## [Your goal]
When a line in the material contains the word "LARAFRGLLRLFADLRREARRELRRFPRSADLRRAFHLASDGYDVVAEIFEEYLEDPGADRELMEFAARKLLFAYRRILRRFRRARRAAQ", copy it.

## [Task inputs]

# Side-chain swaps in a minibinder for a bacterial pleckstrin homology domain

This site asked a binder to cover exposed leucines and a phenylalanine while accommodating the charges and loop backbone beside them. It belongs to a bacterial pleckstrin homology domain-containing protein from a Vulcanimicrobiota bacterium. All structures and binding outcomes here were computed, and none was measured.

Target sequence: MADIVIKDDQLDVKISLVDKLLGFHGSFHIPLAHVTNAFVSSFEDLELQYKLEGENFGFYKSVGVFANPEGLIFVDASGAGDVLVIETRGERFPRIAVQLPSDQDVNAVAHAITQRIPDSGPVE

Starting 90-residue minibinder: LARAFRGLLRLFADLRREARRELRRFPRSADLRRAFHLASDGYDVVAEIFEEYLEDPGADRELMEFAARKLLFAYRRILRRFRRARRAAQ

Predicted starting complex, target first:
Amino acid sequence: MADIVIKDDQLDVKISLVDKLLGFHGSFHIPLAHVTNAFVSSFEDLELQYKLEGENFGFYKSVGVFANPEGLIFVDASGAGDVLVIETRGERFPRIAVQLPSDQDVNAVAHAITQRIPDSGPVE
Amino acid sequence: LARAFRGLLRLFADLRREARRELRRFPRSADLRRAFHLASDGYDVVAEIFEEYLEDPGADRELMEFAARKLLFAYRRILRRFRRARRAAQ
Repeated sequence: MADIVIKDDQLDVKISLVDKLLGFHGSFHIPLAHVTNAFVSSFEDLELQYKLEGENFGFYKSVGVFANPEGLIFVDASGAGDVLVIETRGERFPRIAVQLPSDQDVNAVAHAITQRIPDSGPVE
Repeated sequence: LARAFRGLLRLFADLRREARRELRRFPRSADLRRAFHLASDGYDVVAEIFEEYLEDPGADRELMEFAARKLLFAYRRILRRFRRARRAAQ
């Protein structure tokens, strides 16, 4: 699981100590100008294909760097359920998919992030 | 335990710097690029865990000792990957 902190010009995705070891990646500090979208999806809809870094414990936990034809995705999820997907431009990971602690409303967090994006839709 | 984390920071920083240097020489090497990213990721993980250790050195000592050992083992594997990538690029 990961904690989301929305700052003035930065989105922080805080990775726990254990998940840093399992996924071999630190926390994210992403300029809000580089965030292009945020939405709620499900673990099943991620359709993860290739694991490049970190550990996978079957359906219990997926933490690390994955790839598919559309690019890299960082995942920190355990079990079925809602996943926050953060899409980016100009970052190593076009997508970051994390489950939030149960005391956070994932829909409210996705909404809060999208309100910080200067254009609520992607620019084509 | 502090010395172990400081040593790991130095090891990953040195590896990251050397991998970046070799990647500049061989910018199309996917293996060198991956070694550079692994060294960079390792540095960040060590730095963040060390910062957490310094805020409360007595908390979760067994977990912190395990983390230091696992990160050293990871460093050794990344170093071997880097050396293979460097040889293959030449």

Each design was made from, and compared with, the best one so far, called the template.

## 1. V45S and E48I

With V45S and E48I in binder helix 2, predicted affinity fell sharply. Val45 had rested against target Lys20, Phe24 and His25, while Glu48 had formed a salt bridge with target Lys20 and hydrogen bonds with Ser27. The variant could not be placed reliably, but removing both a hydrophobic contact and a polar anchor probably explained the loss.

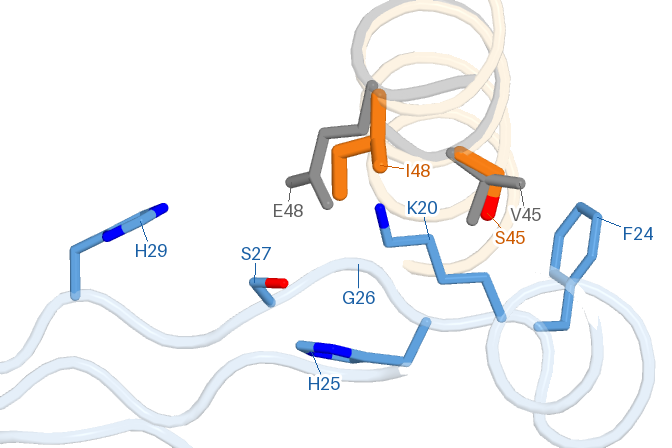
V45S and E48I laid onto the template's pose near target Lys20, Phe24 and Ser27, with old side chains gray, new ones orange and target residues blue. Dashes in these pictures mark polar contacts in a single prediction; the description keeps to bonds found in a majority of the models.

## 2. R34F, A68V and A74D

## [Task answer]
Starting 90-residue minibinder: LARAFRGLLRLFADLRREARRELRRFPRSADLRRAFHLASDGYDVVAEIFEEYLEDPGADRELMEFAARKLLFAYRRILRRFRRARRAAQ
Amino acid sequence: LARAFRGLLRLFADLRREARRELRRFPRSADLRRAFHLASDGYDVVAEIFEEYLEDPGADRELMEFAARKLLFAYRRILRRFRRARRAAQ
Repeated sequence: LARAFRGLLRLFADLRREARRELRRFPRSADLRRAFHLASDGYDVVAEIFEEYLEDPGADRELMEFAARKLLFAYRRILRRFRRARRAAQ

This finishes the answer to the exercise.